= WORK REQUIRED =
Reproduce the top of the data verbatim, through and including the line that contains "The predicted pose".

-.-.-

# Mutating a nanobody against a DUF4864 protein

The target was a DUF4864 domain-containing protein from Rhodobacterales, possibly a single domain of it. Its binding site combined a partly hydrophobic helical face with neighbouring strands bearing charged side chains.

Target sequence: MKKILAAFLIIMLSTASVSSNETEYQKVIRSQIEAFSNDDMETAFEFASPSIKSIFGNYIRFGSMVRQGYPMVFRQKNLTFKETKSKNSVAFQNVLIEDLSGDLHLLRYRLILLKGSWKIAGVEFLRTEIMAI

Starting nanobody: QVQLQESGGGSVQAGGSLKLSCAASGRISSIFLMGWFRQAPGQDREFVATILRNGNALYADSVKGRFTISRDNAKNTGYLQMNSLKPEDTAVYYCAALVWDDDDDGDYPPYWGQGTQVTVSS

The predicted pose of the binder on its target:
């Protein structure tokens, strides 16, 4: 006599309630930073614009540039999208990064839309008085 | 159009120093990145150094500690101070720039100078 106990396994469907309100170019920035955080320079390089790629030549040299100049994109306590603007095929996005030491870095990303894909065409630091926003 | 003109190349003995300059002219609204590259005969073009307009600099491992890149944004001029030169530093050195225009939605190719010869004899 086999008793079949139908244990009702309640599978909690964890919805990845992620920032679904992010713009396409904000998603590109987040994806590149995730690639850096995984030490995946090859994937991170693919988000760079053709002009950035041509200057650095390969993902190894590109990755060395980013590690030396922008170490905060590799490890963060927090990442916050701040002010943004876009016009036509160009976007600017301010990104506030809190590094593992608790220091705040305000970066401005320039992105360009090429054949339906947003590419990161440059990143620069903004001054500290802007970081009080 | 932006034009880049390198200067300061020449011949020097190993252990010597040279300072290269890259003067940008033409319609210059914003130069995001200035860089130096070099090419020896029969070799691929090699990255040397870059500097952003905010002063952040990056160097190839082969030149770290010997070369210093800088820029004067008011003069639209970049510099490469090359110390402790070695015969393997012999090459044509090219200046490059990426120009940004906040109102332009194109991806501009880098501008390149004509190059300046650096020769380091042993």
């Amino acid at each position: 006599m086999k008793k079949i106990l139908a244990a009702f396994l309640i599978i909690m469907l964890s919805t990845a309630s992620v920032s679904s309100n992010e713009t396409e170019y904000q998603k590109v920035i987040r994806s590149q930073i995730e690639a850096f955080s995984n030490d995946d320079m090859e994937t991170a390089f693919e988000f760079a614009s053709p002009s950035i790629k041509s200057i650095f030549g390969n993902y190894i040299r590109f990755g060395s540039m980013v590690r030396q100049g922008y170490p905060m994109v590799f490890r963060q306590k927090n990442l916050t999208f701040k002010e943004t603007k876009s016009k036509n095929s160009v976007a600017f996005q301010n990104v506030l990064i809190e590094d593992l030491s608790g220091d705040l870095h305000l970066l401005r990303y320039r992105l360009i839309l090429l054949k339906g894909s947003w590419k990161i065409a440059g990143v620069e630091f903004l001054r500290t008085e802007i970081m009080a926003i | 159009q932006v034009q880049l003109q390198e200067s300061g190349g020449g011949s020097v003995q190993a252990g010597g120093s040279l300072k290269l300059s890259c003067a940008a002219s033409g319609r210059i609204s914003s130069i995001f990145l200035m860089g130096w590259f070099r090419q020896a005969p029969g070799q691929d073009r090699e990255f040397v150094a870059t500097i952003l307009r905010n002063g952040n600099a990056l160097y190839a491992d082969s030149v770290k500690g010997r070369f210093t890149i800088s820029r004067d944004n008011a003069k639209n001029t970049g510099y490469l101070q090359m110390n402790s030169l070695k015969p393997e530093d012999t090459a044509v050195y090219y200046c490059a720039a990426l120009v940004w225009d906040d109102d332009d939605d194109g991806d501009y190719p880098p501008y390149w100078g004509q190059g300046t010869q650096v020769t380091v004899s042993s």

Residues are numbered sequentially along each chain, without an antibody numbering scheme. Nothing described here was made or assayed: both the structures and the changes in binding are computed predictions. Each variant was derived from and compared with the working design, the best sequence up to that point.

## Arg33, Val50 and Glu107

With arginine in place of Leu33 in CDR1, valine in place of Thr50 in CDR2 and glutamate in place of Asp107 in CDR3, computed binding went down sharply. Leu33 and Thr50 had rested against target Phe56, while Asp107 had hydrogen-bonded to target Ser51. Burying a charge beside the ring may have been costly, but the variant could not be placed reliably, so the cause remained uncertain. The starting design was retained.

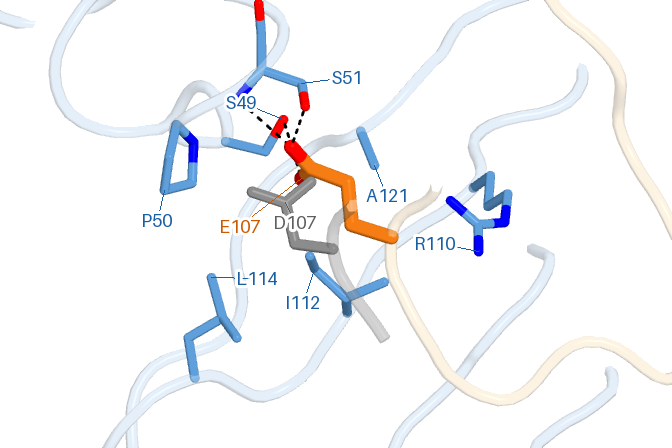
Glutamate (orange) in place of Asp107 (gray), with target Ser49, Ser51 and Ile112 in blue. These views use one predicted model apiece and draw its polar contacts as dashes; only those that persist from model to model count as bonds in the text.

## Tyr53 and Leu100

-.-.-

= FINISHED EXERCISE =
# Mutating a nanobody against a DUF4864 protein

The target was a DUF4864 domain-containing protein from Rhodobacterales, possibly a single domain of it. Its binding site combined a partly hydrophobic helical face with neighbouring strands bearing charged side chains.

Target sequence: MKKILAAFLIIMLSTASVSSNETEYQKVIRSQIEAFSNDDMETAFEFASPSIKSIFGNYIRFGSMVRQGYPMVFRQKNLTFKETKSKNSVAFQNVLIEDLSGDLHLLRYRLILLKGSWKIAGVEFLRTEIMAI

Starting nanobody: QVQLQESGGGSVQAGGSLKLSCAASGRISSIFLMGWFRQAPGQDREFVATILRNGNALYADSVKGRFTISRDNAKNTGYLQMNSLKPEDTAVYYCAALVWDDDDDGDYPPYWGQGTQVTVSS

The predicted pose of the binder on its target:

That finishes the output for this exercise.